Exercise details: Count the lines below containing "could"; state the number only.

Data for this task:
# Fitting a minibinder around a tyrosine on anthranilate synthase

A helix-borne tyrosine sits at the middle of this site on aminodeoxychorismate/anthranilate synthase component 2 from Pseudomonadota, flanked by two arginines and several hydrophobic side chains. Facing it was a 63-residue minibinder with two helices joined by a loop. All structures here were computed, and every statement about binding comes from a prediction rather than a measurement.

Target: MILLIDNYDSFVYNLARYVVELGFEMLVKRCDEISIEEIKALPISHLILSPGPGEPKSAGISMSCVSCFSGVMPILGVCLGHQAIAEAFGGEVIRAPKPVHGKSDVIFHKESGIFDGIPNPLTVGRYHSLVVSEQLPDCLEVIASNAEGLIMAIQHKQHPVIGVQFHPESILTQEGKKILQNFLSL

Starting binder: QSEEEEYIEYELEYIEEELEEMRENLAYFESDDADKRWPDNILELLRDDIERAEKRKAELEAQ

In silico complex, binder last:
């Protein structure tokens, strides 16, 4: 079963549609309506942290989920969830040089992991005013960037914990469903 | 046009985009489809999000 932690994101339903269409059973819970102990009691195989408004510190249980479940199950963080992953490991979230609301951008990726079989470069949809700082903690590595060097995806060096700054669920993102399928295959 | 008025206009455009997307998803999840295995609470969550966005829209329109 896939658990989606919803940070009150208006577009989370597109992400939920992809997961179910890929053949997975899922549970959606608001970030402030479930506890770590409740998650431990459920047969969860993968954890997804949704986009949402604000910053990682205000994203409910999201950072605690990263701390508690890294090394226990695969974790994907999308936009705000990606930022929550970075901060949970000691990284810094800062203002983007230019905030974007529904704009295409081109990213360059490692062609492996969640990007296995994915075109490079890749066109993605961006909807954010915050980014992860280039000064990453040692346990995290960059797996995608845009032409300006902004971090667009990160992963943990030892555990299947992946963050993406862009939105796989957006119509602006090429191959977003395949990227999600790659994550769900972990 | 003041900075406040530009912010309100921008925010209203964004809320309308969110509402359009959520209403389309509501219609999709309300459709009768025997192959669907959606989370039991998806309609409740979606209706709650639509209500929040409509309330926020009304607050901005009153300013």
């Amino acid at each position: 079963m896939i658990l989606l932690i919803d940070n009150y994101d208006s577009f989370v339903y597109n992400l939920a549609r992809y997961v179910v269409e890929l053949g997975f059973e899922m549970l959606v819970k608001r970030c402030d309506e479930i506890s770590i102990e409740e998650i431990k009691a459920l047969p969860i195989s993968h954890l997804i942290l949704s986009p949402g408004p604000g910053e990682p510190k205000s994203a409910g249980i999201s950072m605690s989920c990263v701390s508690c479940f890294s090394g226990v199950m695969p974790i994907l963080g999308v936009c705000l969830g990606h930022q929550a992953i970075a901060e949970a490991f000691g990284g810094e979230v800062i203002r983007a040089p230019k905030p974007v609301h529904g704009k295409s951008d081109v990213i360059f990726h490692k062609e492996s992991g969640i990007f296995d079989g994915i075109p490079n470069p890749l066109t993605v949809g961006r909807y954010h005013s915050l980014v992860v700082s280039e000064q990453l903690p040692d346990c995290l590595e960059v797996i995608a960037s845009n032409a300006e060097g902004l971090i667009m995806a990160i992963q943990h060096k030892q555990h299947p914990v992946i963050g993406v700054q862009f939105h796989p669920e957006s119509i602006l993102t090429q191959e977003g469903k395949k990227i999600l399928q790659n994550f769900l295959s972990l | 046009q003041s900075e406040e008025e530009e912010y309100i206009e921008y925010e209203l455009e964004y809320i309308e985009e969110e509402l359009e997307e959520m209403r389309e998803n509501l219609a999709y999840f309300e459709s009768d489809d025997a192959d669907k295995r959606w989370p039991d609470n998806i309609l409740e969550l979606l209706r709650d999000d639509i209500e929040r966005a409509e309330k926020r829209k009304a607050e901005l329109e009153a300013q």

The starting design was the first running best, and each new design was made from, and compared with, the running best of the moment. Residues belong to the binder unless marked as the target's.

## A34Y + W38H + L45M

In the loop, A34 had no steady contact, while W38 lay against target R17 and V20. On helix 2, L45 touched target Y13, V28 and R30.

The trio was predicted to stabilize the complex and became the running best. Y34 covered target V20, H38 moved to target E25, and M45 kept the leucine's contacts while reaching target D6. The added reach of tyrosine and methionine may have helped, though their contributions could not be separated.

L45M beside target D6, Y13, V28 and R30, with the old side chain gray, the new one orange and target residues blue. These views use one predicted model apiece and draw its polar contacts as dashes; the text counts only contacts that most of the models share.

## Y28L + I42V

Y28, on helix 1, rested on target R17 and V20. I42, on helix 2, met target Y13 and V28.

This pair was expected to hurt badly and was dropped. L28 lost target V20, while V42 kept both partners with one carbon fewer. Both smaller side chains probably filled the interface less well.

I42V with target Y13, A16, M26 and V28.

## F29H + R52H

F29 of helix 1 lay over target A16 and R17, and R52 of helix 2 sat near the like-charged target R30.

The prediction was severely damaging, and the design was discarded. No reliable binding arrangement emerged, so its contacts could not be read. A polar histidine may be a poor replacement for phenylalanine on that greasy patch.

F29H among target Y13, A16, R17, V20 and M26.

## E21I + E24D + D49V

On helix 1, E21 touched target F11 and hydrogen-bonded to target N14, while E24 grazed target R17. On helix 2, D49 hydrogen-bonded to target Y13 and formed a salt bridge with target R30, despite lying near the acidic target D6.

Exercise output: 2